Problem details — What you give must be exactly the lines of the material from the first through the line that contains "An arginine on", inclusive, and no others.
________________________
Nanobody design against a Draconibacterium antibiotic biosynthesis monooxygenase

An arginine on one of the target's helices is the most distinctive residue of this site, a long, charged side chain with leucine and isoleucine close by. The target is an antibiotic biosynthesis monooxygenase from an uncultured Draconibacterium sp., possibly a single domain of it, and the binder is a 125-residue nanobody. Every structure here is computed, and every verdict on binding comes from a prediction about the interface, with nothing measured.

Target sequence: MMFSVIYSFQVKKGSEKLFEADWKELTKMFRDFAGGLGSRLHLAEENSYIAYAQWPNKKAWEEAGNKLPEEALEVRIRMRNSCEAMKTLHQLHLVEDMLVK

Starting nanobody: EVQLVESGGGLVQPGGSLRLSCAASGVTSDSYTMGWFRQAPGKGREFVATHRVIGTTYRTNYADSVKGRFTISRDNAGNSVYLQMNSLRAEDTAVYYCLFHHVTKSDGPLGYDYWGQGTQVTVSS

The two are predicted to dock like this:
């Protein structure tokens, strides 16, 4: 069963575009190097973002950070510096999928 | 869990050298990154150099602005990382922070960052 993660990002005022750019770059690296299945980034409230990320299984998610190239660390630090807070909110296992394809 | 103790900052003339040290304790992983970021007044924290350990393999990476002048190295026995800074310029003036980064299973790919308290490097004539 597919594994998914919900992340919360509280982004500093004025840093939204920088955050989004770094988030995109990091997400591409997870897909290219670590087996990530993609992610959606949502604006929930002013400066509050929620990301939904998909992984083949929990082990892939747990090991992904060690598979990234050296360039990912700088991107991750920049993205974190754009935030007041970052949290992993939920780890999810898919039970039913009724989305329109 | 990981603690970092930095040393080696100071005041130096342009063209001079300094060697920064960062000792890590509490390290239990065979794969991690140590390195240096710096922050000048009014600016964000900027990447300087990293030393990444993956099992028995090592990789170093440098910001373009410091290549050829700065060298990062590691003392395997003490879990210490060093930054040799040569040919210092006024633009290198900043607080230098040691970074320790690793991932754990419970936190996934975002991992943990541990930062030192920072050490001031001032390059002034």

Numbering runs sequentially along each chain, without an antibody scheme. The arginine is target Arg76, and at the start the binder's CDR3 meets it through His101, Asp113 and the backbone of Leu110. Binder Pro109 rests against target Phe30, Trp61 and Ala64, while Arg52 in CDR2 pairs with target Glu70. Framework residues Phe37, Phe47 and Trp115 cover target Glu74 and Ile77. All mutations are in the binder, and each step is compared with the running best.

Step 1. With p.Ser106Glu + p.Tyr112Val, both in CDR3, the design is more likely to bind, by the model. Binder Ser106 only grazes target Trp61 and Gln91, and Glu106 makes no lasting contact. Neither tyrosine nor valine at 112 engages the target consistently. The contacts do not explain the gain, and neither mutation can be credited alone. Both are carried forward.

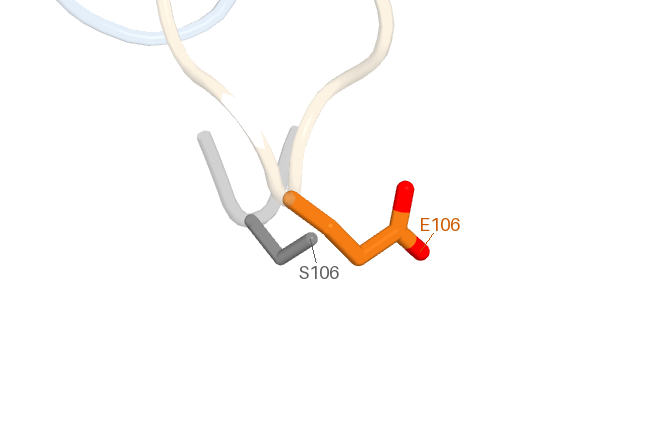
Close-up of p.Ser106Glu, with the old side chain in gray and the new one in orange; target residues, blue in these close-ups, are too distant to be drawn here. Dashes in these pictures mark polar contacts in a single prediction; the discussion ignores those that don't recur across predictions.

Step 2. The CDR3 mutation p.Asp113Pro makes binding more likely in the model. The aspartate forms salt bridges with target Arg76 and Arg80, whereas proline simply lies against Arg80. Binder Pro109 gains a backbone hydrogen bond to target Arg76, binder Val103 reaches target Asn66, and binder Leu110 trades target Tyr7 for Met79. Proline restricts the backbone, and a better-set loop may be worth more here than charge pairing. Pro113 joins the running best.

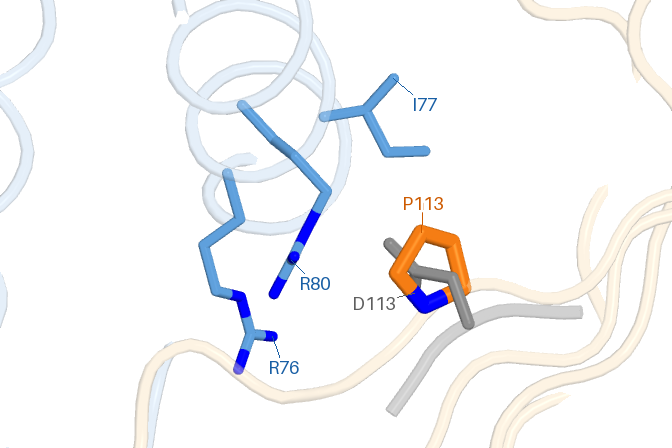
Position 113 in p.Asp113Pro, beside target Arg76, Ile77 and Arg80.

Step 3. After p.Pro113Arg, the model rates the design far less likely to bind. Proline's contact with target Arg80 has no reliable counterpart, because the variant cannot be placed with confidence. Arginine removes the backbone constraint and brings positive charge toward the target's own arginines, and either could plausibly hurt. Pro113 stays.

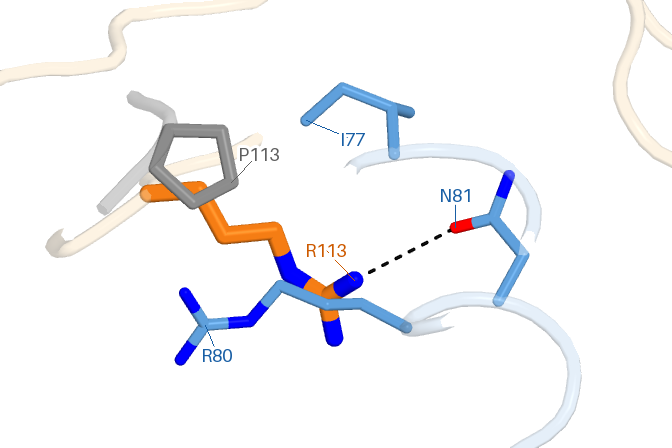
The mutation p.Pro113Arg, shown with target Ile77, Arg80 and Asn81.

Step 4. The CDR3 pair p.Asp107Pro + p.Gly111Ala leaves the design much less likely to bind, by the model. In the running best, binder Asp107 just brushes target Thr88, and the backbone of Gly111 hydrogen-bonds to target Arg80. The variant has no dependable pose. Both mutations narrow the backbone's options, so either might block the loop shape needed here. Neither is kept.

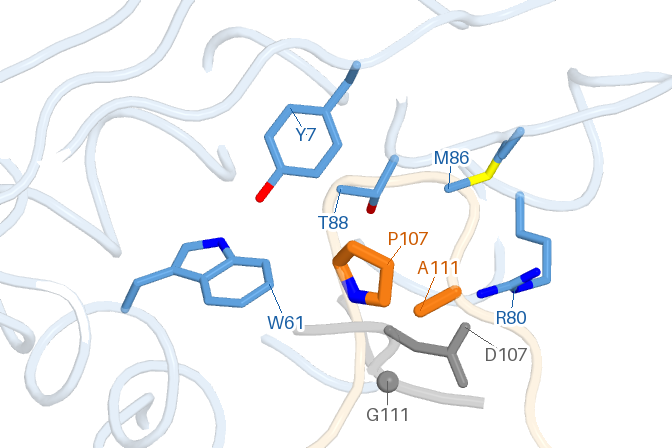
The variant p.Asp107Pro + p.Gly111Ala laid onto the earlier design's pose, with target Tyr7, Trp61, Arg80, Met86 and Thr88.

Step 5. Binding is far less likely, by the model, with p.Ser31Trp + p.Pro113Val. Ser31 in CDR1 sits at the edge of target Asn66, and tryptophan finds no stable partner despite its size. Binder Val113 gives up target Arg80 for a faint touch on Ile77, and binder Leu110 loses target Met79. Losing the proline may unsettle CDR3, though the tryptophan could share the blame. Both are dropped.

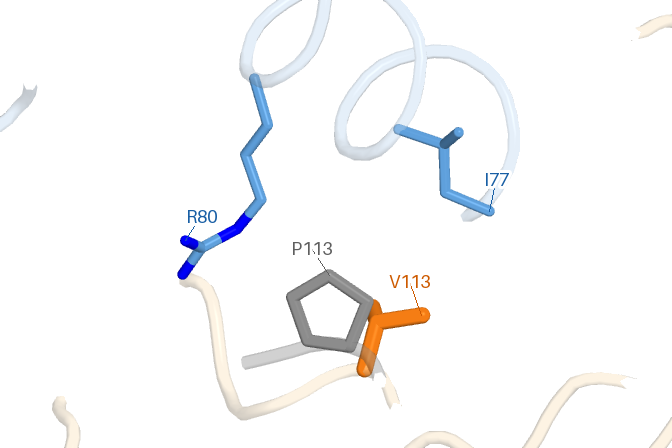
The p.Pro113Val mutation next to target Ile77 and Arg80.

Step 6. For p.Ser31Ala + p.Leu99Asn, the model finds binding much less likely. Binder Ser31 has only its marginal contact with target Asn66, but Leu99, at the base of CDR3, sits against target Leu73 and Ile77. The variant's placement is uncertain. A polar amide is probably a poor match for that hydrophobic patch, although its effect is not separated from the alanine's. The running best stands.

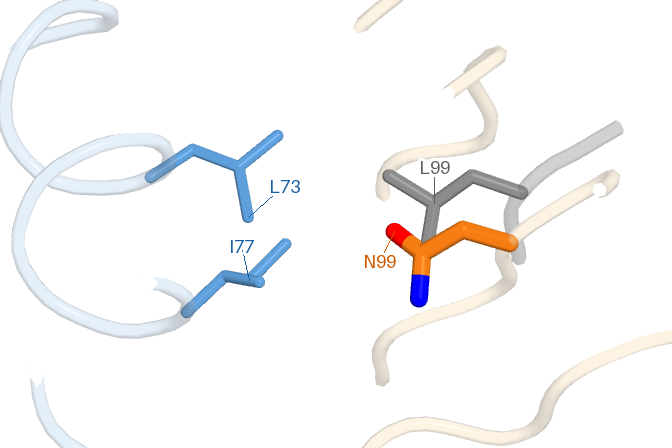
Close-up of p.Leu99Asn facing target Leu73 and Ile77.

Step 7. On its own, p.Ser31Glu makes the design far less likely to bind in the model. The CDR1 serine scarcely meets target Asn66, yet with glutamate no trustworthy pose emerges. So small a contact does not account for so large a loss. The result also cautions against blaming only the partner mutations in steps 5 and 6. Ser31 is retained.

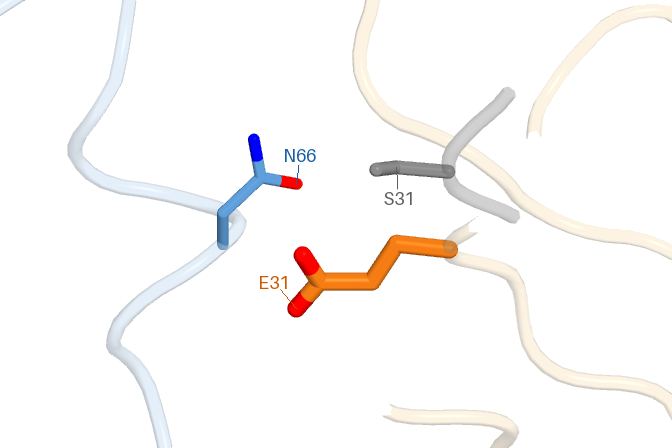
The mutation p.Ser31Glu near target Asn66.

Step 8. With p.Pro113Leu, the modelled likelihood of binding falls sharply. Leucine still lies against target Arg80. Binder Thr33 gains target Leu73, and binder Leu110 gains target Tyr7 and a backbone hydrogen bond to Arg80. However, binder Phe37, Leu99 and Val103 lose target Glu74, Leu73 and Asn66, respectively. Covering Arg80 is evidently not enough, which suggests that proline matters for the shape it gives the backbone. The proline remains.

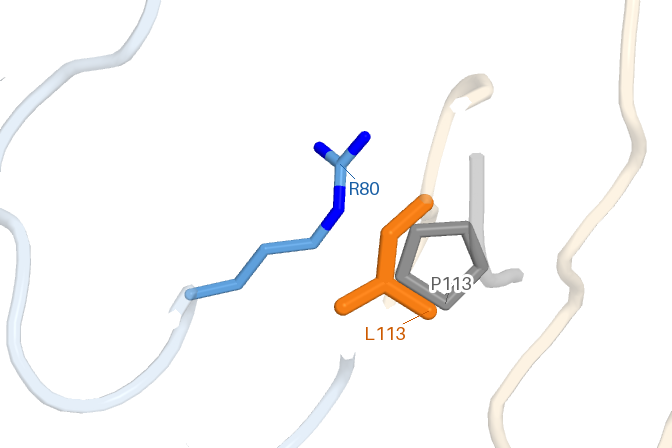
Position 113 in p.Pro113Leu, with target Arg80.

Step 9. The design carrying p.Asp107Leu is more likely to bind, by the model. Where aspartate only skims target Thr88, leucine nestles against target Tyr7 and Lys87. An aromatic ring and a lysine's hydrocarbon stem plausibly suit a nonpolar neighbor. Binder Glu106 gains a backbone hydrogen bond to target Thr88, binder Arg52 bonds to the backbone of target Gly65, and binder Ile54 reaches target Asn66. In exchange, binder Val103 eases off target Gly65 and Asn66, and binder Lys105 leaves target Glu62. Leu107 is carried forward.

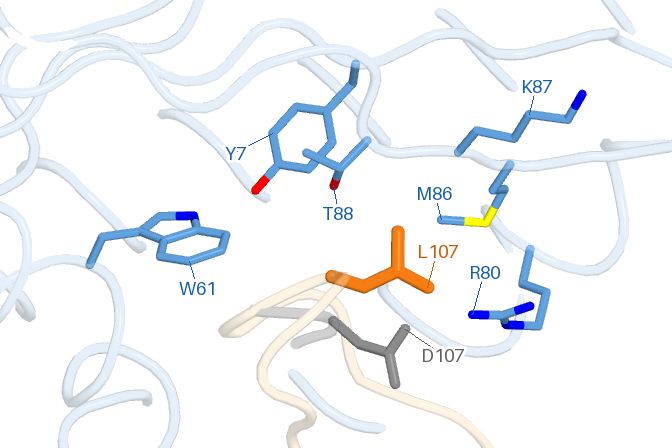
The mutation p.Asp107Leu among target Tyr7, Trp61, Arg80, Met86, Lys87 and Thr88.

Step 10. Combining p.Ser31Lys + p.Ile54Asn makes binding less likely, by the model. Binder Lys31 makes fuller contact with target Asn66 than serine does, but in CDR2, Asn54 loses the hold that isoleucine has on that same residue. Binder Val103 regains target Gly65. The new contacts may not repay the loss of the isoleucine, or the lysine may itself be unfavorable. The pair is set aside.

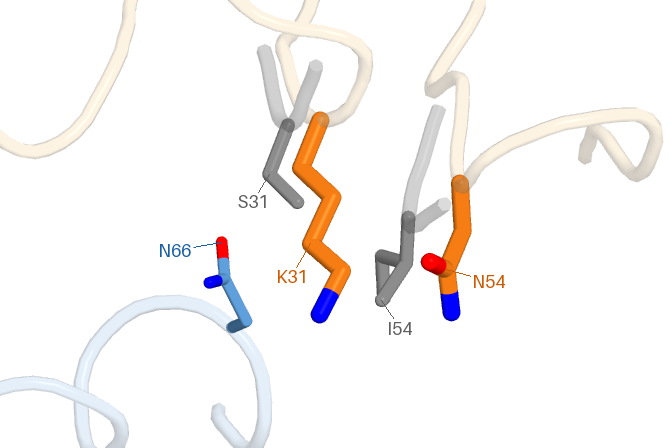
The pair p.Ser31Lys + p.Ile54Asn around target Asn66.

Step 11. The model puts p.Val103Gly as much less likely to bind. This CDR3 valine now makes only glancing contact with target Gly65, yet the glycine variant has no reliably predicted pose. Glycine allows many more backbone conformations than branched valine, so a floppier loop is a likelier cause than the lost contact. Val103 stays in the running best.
________________________
The answer —
Nanobody design against a Draconibacterium antibiotic biosynthesis monooxygenase

An arginine on one of the target's helices is the most distinctive residue of this site, a long, charged side chain with leucine and isoleucine close by. The target is an antibiotic biosynthesis monooxygenase from an uncultured Draconibacterium sp., possibly a single domain of it, and the binder is a 125-residue nanobody. Every structure here is computed, and every verdict on binding comes from a prediction about the interface, with nothing measured.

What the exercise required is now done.